Plusieurs policiers se sont rendus devant les bureaux de Pierre Moreau pour dénoncer le projet de loi sur les régimes de retraite.

Photo : Pascal Robidas/Radio-Canada

Radio-Canada

Quelques centaines de policiers municipaux ont manifesté devant les bureaux du ministre des Affaires municipales, Pierre Moreau, à Châteauguay, contre le projet de loi 3 sur les régimes de retraite du gouvernement de Philippe Couillard.

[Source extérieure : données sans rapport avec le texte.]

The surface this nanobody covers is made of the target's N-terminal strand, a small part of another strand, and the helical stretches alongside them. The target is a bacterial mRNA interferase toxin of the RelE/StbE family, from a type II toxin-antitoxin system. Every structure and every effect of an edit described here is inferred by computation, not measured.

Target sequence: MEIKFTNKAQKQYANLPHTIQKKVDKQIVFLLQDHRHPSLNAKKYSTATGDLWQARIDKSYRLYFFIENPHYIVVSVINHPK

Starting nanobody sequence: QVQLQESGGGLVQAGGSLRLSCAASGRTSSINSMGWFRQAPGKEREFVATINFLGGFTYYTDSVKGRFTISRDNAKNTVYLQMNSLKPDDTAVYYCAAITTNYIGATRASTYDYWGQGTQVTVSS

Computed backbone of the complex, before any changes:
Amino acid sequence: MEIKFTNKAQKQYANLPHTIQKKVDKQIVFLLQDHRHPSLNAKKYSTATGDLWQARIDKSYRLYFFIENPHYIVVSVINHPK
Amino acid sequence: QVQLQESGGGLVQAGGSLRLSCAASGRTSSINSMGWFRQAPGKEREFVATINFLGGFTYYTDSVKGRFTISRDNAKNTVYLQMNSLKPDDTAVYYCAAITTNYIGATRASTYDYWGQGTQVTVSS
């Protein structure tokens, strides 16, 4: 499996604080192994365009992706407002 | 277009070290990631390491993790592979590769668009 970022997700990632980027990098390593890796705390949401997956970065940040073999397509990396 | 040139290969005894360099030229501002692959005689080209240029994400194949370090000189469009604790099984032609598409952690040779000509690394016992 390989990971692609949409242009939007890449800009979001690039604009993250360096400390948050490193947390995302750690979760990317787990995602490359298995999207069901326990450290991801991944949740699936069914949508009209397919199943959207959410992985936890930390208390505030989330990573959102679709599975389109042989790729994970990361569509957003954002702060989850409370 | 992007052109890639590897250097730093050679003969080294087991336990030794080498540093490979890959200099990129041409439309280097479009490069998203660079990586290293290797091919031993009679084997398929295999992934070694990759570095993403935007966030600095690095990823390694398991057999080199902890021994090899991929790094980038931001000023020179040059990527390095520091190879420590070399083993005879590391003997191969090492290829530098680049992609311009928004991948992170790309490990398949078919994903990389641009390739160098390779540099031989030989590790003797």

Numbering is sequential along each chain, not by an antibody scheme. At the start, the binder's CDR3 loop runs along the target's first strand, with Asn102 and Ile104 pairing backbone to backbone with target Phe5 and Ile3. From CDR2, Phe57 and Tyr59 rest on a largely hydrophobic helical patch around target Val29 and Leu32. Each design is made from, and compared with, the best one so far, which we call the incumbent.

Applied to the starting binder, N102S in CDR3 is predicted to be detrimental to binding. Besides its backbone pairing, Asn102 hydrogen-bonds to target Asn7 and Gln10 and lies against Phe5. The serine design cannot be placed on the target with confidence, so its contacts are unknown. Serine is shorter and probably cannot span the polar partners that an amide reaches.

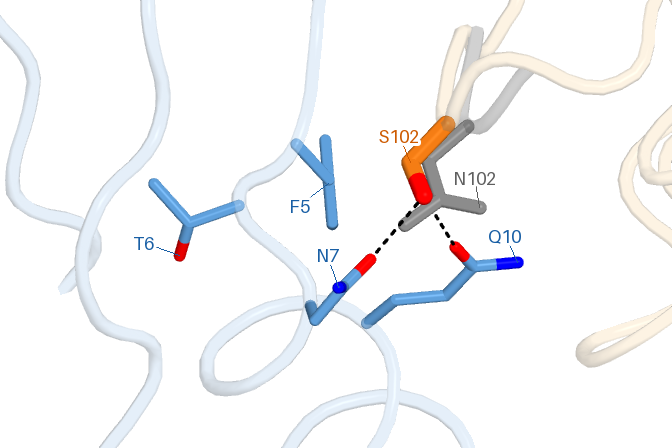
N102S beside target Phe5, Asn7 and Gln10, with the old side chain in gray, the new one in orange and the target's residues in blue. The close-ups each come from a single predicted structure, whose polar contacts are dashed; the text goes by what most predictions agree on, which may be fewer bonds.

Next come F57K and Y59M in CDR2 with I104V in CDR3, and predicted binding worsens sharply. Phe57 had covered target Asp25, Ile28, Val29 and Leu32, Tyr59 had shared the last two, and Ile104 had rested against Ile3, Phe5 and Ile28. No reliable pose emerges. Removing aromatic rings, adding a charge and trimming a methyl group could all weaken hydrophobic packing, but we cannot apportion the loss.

« On a le droit de manifester, on a le droit d'être contre le projet de loi. Ça n'a tout simplement pas de bon sens. On ne veut tout simplement pas que ça passe et on veut leur montrer qu'on ne se laissera pas faire », a fait savoir un jeune policier. 

La Fédération des policiers municipaux du Québec (FPMQ), qui organisait la manifestation, s'est par ailleurs dissociée ouvertement des événements survenus lundi soir à l'hôtel de ville de Montréal en condamnant les gestes des manifestants.

« On se fait un devoir qu'en aucun temps nos moyens de sensibilisation entravent le service à la population, on l'a toujours dit », a déclaré son président, Denis Côté. 

Selon lui, la manifestation de Châteauguay est la « démonstration » de cette bonne volonté des policiers.

On est plus de 500 ici, ça s'est fait d'une façon pacifique.

Denis Côté, président de la FPMQ

La route 132 a été rouverte dès la fin de la manifestation, en début d'après-midi.

À moins de 24 h du début de la commission parlementaire sur le projet de loi 3, M. Côté a confirmé qu'il allait « se prêter à l'exercice ». Il souhaite dorénavant « se concentrer sur le contenu » du projet de loi 3, « un projet de loi inacceptable ». 

Quant au ministre Pierre Moreau, il a répété que le gouvernement ne reculerait pas sur les principes. Selon lui, ce sont plutôt les agissements des employés municipaux à l'hôtel de ville de Montréal qui sont « inacceptables ». 

Que l'on soit pour ou contre une proposition qui est faite par des élus, dans le cadre d'un système démocratique, on n'a pas dans notre société à recourir à la violence, et surtout pas à l'intimidation, pour essayer de changer les choses. 

Pierre Moreau, ministre des Affaires municipales

Il a invité les syndicats à déposer leurs propositions en commission parlementaire.